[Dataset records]
--- START ---
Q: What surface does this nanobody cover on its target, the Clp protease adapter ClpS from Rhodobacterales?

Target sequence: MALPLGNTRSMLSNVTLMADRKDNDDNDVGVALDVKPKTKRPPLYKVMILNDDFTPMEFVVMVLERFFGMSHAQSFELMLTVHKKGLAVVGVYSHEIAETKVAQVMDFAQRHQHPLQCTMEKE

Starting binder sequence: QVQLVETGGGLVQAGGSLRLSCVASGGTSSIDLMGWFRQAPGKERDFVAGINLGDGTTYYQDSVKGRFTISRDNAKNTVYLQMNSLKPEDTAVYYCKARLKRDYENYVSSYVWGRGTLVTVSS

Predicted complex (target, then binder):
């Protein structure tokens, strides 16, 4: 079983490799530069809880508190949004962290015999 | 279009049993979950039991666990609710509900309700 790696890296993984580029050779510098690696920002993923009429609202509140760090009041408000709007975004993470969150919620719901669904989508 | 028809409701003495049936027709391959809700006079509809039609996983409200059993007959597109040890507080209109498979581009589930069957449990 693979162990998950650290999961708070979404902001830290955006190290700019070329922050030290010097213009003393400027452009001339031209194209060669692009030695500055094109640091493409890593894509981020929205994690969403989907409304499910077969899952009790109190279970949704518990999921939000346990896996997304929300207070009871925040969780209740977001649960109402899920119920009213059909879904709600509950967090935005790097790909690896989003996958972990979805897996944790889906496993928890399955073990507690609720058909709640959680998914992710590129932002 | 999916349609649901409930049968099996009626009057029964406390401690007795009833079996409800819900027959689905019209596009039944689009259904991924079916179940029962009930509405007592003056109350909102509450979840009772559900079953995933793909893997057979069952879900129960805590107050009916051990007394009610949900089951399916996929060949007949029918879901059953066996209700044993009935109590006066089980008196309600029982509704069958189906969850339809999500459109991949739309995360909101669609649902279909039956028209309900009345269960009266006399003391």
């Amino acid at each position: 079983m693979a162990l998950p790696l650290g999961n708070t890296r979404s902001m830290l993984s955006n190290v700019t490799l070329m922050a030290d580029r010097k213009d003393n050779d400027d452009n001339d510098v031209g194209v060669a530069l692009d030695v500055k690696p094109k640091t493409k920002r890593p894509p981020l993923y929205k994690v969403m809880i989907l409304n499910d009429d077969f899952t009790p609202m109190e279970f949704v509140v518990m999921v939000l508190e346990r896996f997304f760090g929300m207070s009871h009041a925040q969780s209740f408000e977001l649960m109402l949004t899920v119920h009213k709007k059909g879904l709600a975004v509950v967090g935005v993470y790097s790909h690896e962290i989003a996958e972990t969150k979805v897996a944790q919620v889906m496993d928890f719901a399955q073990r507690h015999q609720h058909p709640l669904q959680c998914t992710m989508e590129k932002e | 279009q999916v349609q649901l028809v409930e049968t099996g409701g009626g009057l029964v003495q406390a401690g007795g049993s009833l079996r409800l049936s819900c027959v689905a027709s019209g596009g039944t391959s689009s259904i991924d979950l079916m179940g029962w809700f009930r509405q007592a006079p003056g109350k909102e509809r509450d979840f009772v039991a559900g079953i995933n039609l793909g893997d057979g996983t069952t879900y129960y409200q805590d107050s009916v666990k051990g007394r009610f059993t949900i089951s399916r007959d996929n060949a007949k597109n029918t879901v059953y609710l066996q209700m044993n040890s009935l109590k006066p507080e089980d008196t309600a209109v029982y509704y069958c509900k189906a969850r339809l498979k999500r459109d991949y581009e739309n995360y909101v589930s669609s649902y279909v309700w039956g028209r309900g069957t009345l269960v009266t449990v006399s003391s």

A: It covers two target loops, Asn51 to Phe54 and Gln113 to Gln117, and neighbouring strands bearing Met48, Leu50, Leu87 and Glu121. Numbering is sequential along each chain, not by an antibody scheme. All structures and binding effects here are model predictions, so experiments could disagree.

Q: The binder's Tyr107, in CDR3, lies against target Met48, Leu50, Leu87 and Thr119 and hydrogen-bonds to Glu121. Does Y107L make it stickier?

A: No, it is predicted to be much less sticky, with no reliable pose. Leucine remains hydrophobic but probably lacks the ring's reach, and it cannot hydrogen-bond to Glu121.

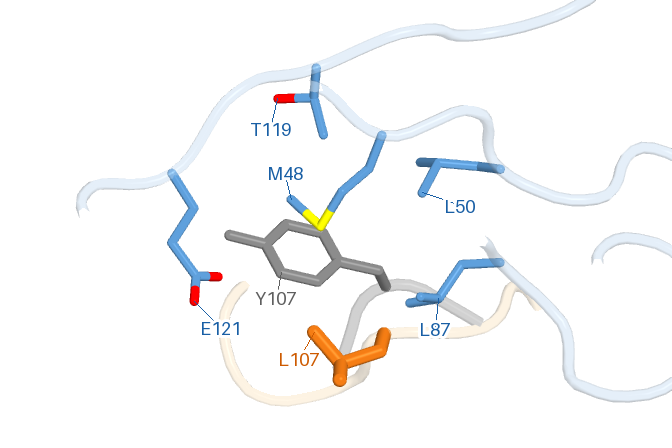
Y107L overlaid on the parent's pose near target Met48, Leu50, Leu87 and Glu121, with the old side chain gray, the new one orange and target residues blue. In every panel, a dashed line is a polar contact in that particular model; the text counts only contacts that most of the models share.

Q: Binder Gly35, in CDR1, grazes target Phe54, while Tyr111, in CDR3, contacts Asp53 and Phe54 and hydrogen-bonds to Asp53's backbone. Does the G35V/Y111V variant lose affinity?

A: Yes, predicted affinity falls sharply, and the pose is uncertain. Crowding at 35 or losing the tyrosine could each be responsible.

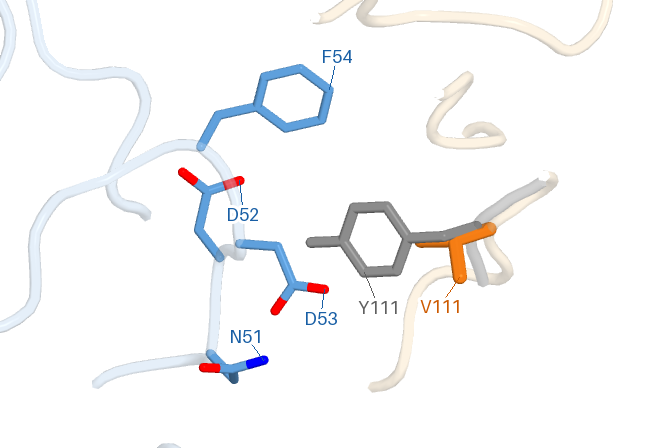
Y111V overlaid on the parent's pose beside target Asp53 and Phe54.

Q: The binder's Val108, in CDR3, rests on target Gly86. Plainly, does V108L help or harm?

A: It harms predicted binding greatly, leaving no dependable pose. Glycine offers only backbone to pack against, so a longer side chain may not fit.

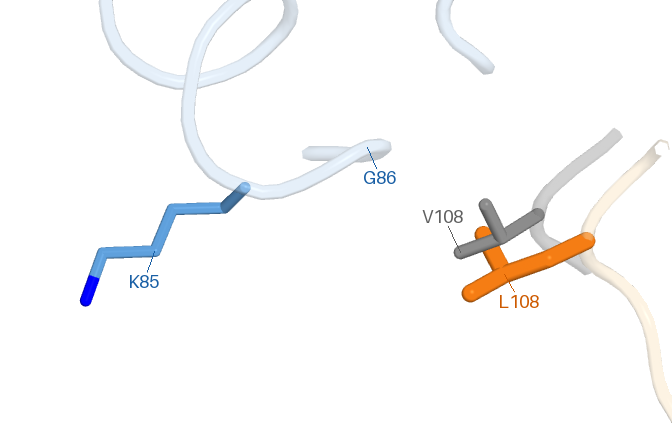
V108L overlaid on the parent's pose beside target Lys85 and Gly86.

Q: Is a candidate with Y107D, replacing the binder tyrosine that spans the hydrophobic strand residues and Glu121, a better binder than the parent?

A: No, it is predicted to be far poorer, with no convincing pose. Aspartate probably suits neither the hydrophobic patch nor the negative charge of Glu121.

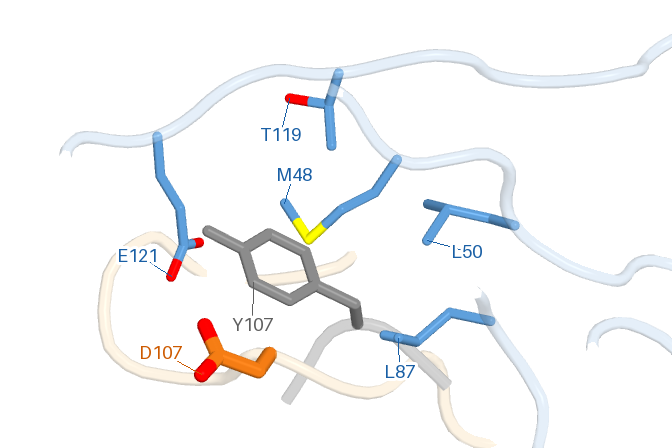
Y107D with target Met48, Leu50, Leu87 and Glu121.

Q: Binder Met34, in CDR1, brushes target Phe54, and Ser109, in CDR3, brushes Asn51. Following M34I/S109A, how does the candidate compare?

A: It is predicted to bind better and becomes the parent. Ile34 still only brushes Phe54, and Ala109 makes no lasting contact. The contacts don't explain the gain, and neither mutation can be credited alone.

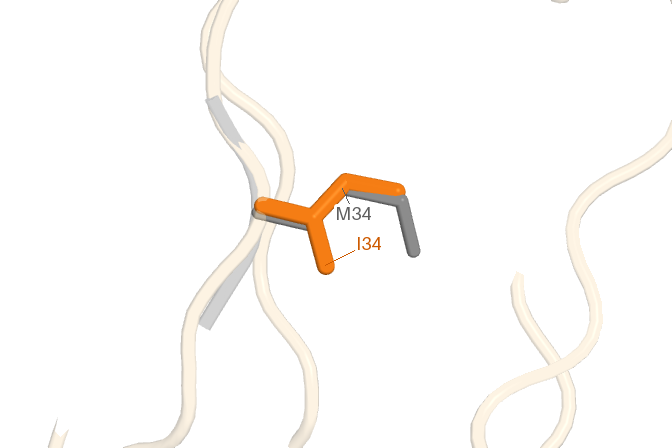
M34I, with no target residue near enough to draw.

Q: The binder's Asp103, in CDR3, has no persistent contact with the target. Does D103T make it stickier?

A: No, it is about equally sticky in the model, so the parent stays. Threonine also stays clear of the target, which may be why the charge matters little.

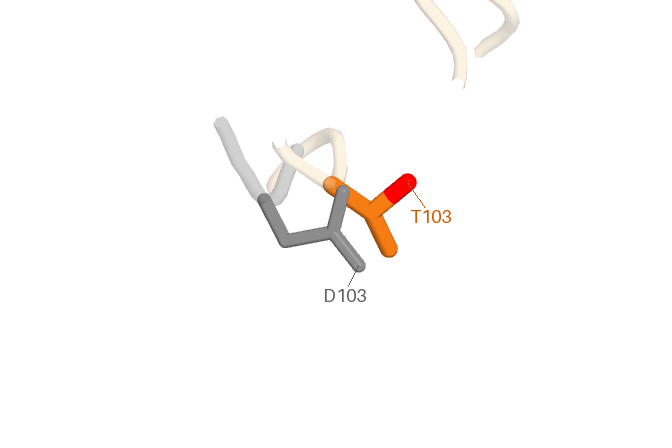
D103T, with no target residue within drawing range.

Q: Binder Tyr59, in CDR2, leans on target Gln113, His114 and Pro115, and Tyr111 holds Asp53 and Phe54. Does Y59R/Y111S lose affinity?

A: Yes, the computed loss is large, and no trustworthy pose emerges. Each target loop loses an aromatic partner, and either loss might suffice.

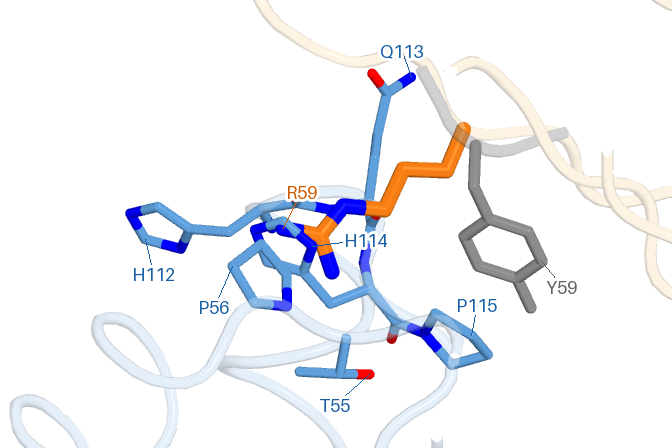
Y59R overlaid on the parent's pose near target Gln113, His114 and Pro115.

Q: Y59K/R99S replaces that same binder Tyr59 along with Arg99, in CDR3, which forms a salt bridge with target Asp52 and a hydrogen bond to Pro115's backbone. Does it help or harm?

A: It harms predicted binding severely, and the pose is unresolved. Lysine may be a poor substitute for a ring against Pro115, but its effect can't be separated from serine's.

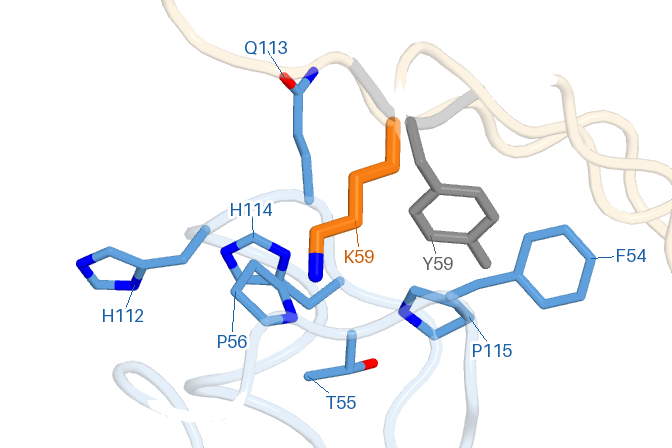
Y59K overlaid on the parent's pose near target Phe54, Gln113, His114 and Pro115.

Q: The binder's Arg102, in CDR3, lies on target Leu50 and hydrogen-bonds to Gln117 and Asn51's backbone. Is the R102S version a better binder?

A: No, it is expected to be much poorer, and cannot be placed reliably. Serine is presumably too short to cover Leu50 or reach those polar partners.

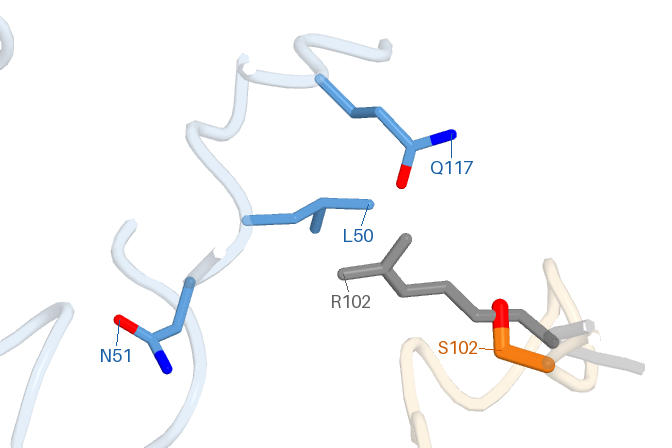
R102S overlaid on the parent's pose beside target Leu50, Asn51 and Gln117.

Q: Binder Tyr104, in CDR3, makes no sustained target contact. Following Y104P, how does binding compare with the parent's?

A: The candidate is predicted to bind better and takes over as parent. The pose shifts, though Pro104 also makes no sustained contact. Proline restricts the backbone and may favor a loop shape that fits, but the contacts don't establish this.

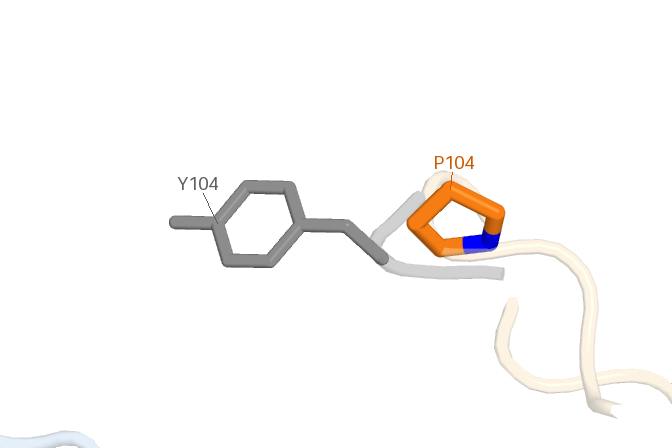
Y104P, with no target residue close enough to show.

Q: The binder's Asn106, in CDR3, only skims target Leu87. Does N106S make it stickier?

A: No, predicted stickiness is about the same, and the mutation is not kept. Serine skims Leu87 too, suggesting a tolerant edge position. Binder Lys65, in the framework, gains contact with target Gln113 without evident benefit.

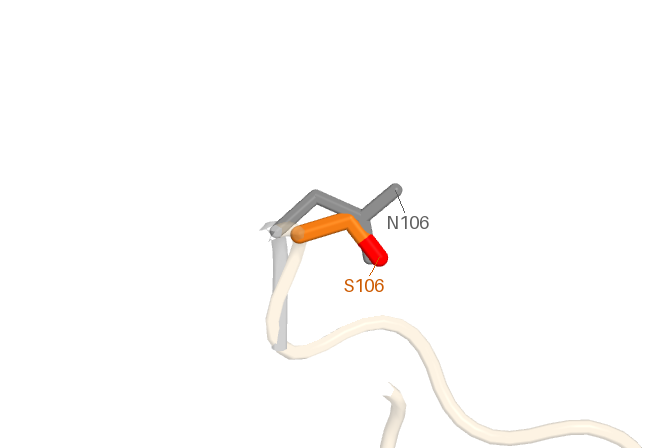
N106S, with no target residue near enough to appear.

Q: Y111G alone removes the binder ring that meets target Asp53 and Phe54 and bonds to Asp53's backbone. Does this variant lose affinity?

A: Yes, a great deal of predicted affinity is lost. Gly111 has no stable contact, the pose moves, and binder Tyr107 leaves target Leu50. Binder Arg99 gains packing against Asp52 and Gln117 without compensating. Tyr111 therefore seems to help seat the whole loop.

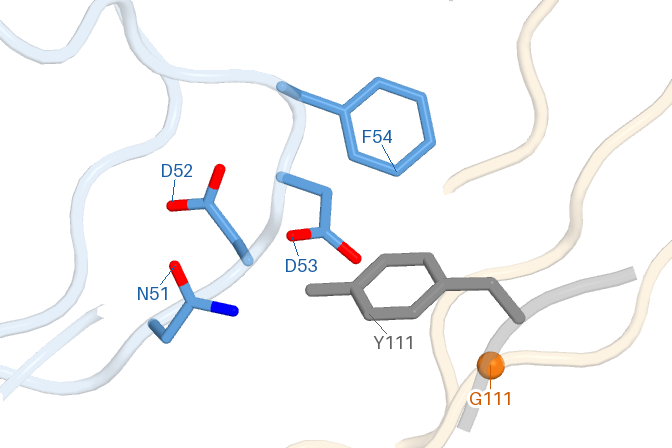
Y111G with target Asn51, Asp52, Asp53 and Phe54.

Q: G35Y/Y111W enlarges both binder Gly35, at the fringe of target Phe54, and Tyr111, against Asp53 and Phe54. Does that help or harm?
--- END ---
Look above for the line with "A: Yes, predicted", then give again exactly every line from there through the line with "V108L overlaid on", skipping the pictures.

A: Yes, predicted affinity falls sharply, and the pose is uncertain. Crowding at 35 or losing the tyrosine could each be responsible.

Y111V overlaid on the parent's pose beside target Asp53 and Phe54.

Q: The binder's Val108, in CDR3, rests on target Gly86. Plainly, does V108L help or harm?

A: It harms predicted binding greatly, leaving no dependable pose. Glycine offers only backbone to pack against, so a longer side chain may not fit.

V108L overlaid on the parent's pose beside target Lys85 and Gly86.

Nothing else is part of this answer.